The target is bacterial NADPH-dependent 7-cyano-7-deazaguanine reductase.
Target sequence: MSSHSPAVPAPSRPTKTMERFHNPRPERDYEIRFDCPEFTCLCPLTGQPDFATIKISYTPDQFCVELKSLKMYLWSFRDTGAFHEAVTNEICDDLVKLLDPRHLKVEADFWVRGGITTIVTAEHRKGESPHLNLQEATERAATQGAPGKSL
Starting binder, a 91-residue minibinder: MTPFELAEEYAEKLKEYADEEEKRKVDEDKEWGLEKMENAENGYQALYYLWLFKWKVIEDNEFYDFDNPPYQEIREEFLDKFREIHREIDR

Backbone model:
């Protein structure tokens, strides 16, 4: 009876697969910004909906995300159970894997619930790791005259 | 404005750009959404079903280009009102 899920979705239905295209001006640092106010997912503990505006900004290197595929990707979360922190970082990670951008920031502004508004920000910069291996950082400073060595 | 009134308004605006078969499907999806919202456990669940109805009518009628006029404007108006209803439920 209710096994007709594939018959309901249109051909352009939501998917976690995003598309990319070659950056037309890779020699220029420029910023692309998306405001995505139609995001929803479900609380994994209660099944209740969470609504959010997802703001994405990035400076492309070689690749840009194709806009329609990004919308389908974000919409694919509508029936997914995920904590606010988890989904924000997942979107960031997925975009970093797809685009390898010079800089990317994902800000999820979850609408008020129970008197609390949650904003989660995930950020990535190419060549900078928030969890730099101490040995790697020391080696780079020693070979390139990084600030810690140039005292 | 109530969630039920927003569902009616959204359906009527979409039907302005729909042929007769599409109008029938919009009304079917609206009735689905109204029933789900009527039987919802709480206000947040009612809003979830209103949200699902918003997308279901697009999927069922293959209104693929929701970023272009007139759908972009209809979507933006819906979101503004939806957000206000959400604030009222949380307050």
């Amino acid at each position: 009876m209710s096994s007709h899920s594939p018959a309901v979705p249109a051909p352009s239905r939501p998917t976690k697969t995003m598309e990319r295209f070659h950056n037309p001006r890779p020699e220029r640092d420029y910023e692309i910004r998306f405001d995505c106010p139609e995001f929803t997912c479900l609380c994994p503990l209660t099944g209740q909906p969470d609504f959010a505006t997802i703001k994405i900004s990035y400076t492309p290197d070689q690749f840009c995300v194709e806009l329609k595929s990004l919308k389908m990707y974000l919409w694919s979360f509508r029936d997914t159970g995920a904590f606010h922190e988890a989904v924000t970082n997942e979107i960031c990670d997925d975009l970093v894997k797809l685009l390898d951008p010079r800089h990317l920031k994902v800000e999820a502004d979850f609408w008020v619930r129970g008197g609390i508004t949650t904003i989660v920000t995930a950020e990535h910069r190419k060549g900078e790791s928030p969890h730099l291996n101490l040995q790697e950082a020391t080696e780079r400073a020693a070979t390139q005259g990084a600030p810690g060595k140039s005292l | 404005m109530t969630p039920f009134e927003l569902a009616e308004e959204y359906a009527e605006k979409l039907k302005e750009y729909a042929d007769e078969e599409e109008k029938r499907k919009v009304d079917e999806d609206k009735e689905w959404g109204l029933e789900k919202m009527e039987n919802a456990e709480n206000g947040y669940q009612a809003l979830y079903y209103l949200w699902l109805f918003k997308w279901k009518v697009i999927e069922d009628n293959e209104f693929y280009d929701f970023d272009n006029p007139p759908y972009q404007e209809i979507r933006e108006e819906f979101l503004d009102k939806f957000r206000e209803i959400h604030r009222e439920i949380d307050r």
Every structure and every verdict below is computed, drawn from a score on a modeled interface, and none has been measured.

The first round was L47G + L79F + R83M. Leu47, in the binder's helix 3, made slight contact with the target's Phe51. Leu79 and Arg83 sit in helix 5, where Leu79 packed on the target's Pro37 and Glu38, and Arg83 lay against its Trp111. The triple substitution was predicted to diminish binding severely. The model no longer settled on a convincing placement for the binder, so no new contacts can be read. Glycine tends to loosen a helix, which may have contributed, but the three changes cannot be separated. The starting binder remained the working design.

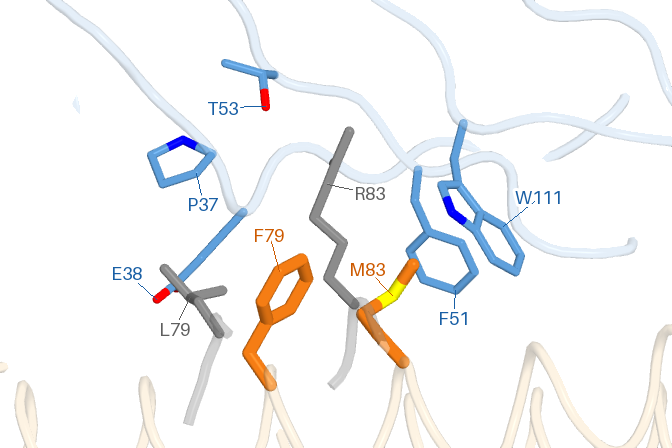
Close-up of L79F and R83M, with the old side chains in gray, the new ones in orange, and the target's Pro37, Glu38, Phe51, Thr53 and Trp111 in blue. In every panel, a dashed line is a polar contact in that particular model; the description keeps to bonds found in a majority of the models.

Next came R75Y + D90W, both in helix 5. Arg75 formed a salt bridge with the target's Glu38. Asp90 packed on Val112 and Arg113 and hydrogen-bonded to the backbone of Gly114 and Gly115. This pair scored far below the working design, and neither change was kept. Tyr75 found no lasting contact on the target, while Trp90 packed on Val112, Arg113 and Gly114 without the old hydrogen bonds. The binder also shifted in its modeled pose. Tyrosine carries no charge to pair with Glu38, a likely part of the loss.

########################################

*WORK ORDER*: Write down how many lines of the data above contain the word "every", with nothing else.

*OUTPUT FOR THIS EXERCISE*: 2